"""
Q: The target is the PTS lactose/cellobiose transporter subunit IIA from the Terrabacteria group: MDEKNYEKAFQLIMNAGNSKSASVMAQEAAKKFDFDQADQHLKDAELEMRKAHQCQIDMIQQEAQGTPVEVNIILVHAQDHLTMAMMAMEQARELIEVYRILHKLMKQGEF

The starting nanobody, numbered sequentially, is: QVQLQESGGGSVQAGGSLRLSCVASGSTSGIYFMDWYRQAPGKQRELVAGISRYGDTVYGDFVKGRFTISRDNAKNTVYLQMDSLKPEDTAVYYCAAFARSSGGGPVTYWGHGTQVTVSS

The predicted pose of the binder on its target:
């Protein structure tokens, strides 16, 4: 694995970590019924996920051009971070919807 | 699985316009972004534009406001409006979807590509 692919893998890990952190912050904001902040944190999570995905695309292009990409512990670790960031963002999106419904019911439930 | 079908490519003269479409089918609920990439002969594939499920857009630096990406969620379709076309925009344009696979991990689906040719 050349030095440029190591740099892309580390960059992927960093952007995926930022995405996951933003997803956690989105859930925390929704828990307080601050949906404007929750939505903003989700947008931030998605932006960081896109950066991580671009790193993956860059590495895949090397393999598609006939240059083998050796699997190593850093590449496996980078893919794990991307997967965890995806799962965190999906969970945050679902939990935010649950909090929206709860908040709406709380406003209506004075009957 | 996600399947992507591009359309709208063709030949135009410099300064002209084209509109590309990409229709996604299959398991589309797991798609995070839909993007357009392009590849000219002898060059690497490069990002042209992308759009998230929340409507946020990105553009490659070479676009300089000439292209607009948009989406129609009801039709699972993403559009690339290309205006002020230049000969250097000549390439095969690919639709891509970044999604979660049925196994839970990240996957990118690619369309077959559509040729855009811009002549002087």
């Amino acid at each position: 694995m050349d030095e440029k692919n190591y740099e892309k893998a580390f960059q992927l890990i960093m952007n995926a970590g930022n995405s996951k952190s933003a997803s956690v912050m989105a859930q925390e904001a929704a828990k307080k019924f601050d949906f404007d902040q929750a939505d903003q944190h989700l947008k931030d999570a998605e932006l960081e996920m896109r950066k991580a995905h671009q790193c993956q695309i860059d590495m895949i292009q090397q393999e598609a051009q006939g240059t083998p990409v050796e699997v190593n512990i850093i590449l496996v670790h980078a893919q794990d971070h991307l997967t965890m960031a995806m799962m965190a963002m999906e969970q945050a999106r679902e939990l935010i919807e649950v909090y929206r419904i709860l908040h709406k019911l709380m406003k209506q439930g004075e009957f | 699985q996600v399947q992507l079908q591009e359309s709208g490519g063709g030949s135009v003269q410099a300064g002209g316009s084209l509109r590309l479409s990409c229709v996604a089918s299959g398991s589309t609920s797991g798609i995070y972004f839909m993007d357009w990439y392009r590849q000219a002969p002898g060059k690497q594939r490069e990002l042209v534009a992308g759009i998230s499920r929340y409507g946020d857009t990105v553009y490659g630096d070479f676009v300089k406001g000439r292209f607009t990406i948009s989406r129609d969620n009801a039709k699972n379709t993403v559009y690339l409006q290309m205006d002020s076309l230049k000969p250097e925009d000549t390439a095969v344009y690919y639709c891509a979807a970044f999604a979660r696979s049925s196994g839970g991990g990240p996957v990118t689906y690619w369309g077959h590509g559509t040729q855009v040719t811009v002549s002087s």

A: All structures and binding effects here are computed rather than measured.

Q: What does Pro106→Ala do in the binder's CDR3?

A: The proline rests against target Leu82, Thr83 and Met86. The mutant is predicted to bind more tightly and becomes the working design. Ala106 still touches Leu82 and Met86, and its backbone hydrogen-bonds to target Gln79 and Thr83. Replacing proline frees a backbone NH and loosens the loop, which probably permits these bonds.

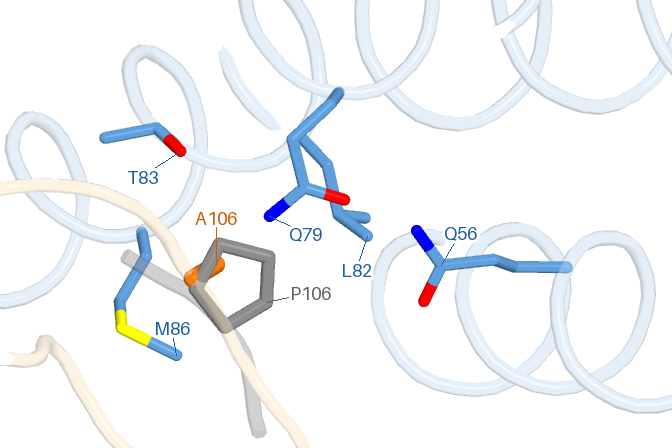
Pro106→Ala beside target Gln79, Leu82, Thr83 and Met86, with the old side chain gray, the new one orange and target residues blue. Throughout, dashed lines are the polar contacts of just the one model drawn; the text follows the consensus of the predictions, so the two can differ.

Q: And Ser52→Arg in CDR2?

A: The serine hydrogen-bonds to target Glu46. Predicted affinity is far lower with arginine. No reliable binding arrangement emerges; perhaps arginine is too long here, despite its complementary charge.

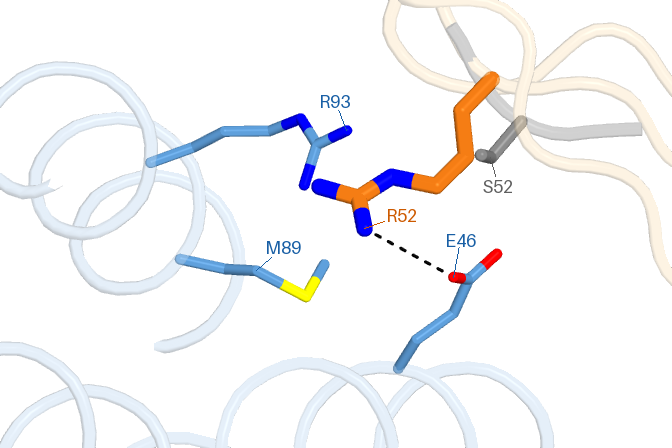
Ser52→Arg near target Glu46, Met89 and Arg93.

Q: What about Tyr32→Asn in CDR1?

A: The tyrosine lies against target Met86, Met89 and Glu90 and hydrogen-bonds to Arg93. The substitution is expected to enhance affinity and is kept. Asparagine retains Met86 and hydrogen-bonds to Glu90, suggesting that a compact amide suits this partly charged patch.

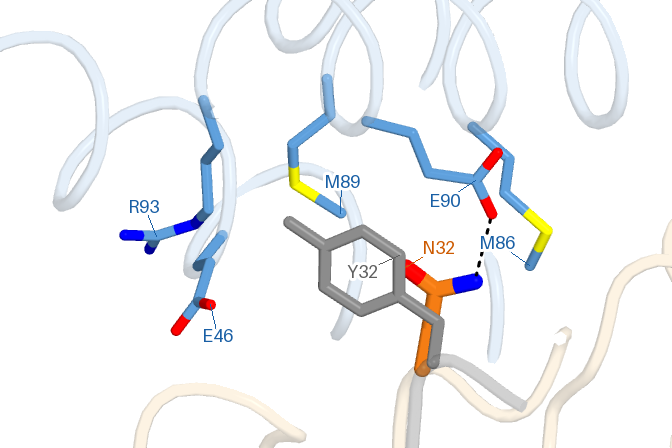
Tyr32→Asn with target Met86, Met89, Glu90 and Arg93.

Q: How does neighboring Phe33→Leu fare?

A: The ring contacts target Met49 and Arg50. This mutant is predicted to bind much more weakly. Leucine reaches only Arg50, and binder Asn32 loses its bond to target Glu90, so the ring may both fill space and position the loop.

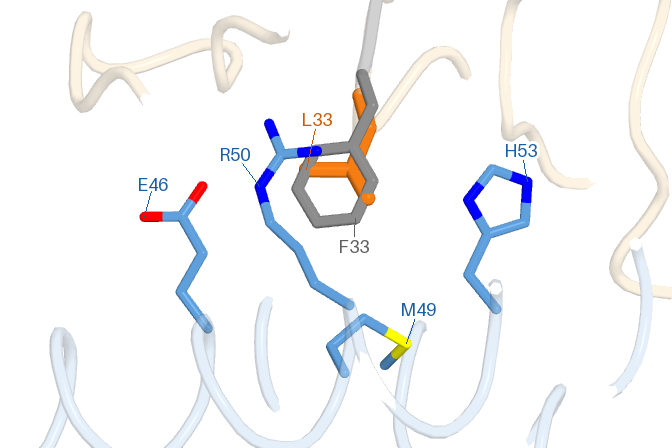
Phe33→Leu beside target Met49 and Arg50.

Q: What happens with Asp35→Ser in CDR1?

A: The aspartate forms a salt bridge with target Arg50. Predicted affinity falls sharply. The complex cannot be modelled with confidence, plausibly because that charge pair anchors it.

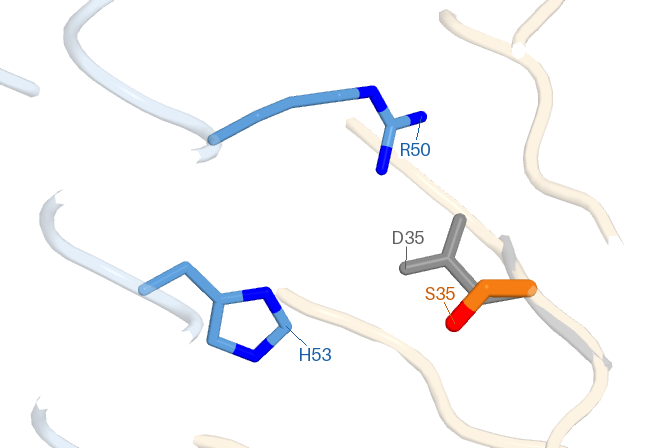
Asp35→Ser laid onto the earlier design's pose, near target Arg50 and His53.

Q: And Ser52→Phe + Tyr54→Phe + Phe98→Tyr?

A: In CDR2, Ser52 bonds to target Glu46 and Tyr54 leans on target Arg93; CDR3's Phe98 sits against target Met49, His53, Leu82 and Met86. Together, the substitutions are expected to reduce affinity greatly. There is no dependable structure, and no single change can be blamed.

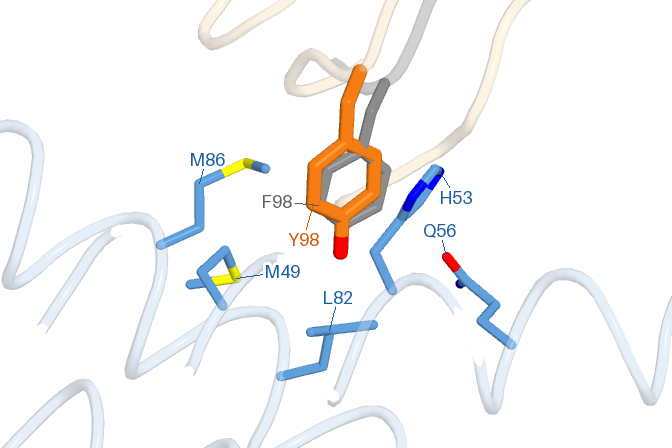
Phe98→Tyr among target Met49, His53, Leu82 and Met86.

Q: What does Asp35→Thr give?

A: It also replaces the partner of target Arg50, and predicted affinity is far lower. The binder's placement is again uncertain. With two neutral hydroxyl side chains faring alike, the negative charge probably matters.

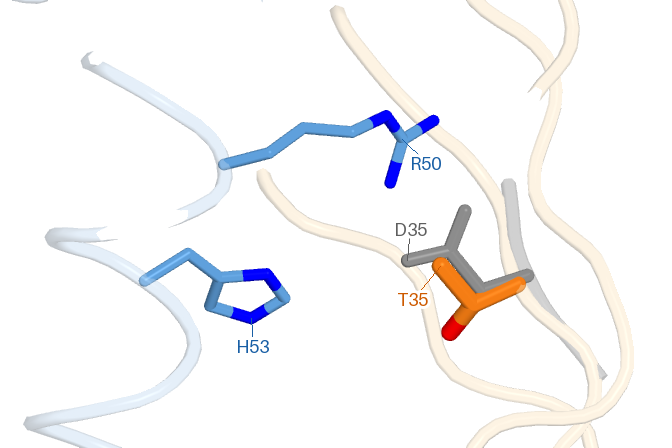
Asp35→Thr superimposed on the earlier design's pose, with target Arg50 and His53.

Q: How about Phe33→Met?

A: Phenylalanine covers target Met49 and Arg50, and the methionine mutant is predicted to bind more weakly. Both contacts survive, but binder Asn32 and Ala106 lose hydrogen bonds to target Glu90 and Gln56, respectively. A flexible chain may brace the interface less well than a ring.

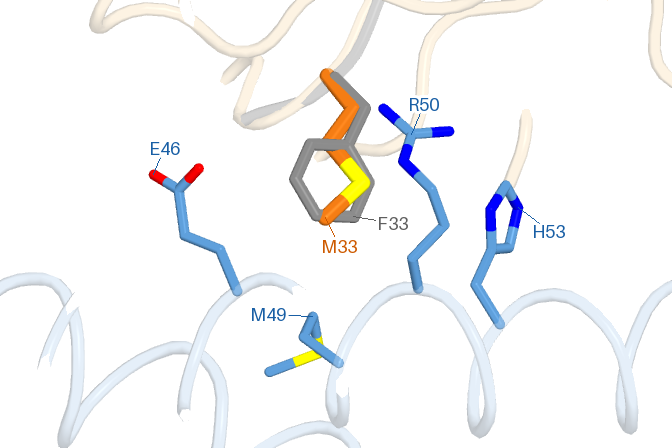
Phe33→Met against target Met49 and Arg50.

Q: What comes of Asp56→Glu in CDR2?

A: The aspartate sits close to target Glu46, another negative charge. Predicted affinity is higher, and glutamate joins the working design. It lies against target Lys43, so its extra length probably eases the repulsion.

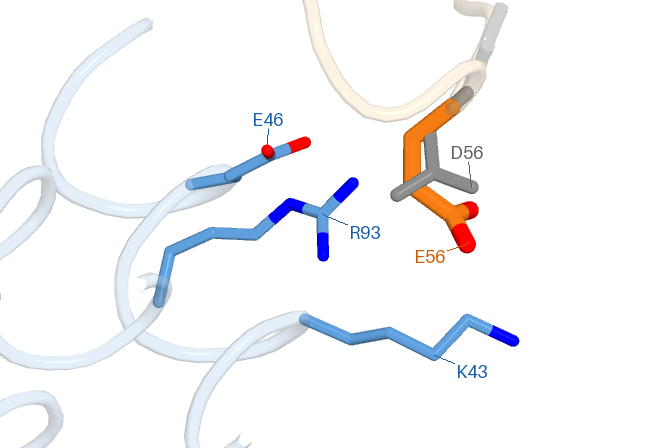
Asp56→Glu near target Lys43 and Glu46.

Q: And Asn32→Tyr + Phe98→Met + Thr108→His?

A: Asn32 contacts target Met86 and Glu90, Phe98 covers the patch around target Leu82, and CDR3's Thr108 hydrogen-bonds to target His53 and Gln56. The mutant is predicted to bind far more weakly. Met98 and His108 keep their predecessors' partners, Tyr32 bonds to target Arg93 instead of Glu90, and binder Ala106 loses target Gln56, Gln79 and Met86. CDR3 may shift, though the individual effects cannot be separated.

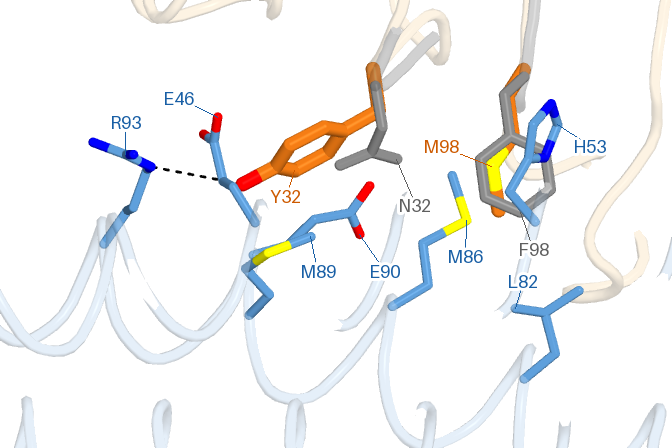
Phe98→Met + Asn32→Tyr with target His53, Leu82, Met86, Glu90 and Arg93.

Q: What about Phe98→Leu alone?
"""
■ Work order
Write all the entries again word for word, minus the pictures.

■ Response box
Q: The target is the PTS lactose/cellobiose transporter subunit IIA from the Terrabacteria group: MDEKNYEKAFQLIMNAGNSKSASVMAQEAAKKFDFDQADQHLKDAELEMRKAHQCQIDMIQQEAQGTPVEVNIILVHAQDHLTMAMMAMEQARELIEVYRILHKLMKQGEF

The starting nanobody, numbered sequentially, is: QVQLQESGGGSVQAGGSLRLSCVASGSTSGIYFMDWYRQAPGKQRELVAGISRYGDTVYGDFVKGRFTISRDNAKNTVYLQMDSLKPEDTAVYYCAAFARSSGGGPVTYWGHGTQVTVSS

The predicted pose of the binder on its target:
């Protein structure tokens, strides 16, 4: 694995970590019924996920051009971070919807 | 699985316009972004534009406001409006979807590509 692919893998890990952190912050904001902040944190999570995905695309292009990409512990670790960031963002999106419904019911439930 | 079908490519003269479409089918609920990439002969594939499920857009630096990406969620379709076309925009344009696979991990689906040719 050349030095440029190591740099892309580390960059992927960093952007995926930022995405996951933003997803956690989105859930925390929704828990307080601050949906404007929750939505903003989700947008931030998605932006960081896109950066991580671009790193993956860059590495895949090397393999598609006939240059083998050796699997190593850093590449496996980078893919794990991307997967965890995806799962965190999906969970945050679902939990935010649950909090929206709860908040709406709380406003209506004075009957 | 996600399947992507591009359309709208063709030949135009410099300064002209084209509109590309990409229709996604299959398991589309797991798609995070839909993007357009392009590849000219002898060059690497490069990002042209992308759009998230929340409507946020990105553009490659070479676009300089000439292209607009948009989406129609009801039709699972993403559009690339290309205006002020230049000969250097000549390439095969690919639709891509970044999604979660049925196994839970990240996957990118690619369309077959559509040729855009811009002549002087």
């Amino acid at each position: 694995m050349d030095e440029k692919n190591y740099e892309k893998a580390f960059q992927l890990i960093m952007n995926a970590g930022n995405s996951k952190s933003a997803s956690v912050m989105a859930q925390e904001a929704a828990k307080k019924f601050d949906f404007d902040q929750a939505d903003q944190h989700l947008k931030d999570a998605e932006l960081e996920m896109r950066k991580a995905h671009q790193c993956q695309i860059d590495m895949i292009q090397q393999e598609a051009q006939g240059t083998p990409v050796e699997v190593n512990i850093i590449l496996v670790h980078a893919q794990d971070h991307l997967t965890m960031a995806m799962m965190a963002m999906e969970q945050a999106r679902e939990l935010i919807e649950v909090y929206r419904i709860l908040h709406k019911l709380m406003k209506q439930g004075e009957f | 699985q996600v399947q992507l079908q591009e359309s709208g490519g063709g030949s135009v003269q410099a300064g002209g316009s084209l509109r590309l479409s990409c229709v996604a089918s299959g398991s589309t609920s797991g798609i995070y972004f839909m993007d357009w990439y392009r590849q000219a002969p002898g060059k690497q594939r490069e990002l042209v534009a992308g759009i998230s499920r929340y409507g946020d857009t990105v553009y490659g630096d070479f676009v300089k406001g000439r292209f607009t990406i948009s989406r129609d969620n009801a039709k699972n379709t993403v559009y690339l409006q290309m205006d002020s076309l230049k000969p250097e925009d000549t390439a095969v344009y690919y639709c891509a979807a970044f999604a979660r696979s049925s196994g839970g991990g990240p996957v990118t689906y690619w369309g077959h590509g559509t040729q855009v040719t811009v002549s002087s």

A: All structures and binding effects here are computed rather than measured.

Q: What does Pro106→Ala do in the binder's CDR3?

A: The proline rests against target Leu82, Thr83 and Met86. The mutant is predicted to bind more tightly and becomes the working design. Ala106 still touches Leu82 and Met86, and its backbone hydrogen-bonds to target Gln79 and Thr83. Replacing proline frees a backbone NH and loosens the loop, which probably permits these bonds.

Pro106→Ala beside target Gln79, Leu82, Thr83 and Met86, with the old side chain gray, the new one orange and target residues blue. Throughout, dashed lines are the polar contacts of just the one model drawn; the text follows the consensus of the predictions, so the two can differ.

Q: And Ser52→Arg in CDR2?

A: The serine hydrogen-bonds to target Glu46. Predicted affinity is far lower with arginine. No reliable binding arrangement emerges; perhaps arginine is too long here, despite its complementary charge.

Ser52→Arg near target Glu46, Met89 and Arg93.

Q: What about Tyr32→Asn in CDR1?

A: The tyrosine lies against target Met86, Met89 and Glu90 and hydrogen-bonds to Arg93. The substitution is expected to enhance affinity and is kept. Asparagine retains Met86 and hydrogen-bonds to Glu90, suggesting that a compact amide suits this partly charged patch.

Tyr32→Asn with target Met86, Met89, Glu90 and Arg93.

Q: How does neighboring Phe33→Leu fare?

A: The ring contacts target Met49 and Arg50. This mutant is predicted to bind much more weakly. Leucine reaches only Arg50, and binder Asn32 loses its bond to target Glu90, so the ring may both fill space and position the loop.

Phe33→Leu beside target Met49 and Arg50.

Q: What happens with Asp35→Ser in CDR1?

A: The aspartate forms a salt bridge with target Arg50. Predicted affinity falls sharply. The complex cannot be modelled with confidence, plausibly because that charge pair anchors it.

Asp35→Ser laid onto the earlier design's pose, near target Arg50 and His53.

Q: And Ser52→Phe + Tyr54→Phe + Phe98→Tyr?

A: In CDR2, Ser52 bonds to target Glu46 and Tyr54 leans on target Arg93; CDR3's Phe98 sits against target Met49, His53, Leu82 and Met86. Together, the substitutions are expected to reduce affinity greatly. There is no dependable structure, and no single change can be blamed.

Phe98→Tyr among target Met49, His53, Leu82 and Met86.

Q: What does Asp35→Thr give?

A: It also replaces the partner of target Arg50, and predicted affinity is far lower. The binder's placement is again uncertain. With two neutral hydroxyl side chains faring alike, the negative charge probably matters.

Asp35→Thr superimposed on the earlier design's pose, with target Arg50 and His53.

Q: How about Phe33→Met?

A: Phenylalanine covers target Met49 and Arg50, and the methionine mutant is predicted to bind more weakly. Both contacts survive, but binder Asn32 and Ala106 lose hydrogen bonds to target Glu90 and Gln56, respectively. A flexible chain may brace the interface less well than a ring.

Phe33→Met against target Met49 and Arg50.

Q: What comes of Asp56→Glu in CDR2?

A: The aspartate sits close to target Glu46, another negative charge. Predicted affinity is higher, and glutamate joins the working design. It lies against target Lys43, so its extra length probably eases the repulsion.

Asp56→Glu near target Lys43 and Glu46.

Q: And Asn32→Tyr + Phe98→Met + Thr108→His?

A: Asn32 contacts target Met86 and Glu90, Phe98 covers the patch around target Leu82, and CDR3's Thr108 hydrogen-bonds to target His53 and Gln56. The mutant is predicted to bind far more weakly. Met98 and His108 keep their predecessors' partners, Tyr32 bonds to target Arg93 instead of Glu90, and binder Ala106 loses target Gln56, Gln79 and Met86. CDR3 may shift, though the individual effects cannot be separated.

Phe98→Met + Asn32→Tyr with target His53, Leu82, Met86, Glu90 and Arg93.

Q: What about Phe98→Leu alone?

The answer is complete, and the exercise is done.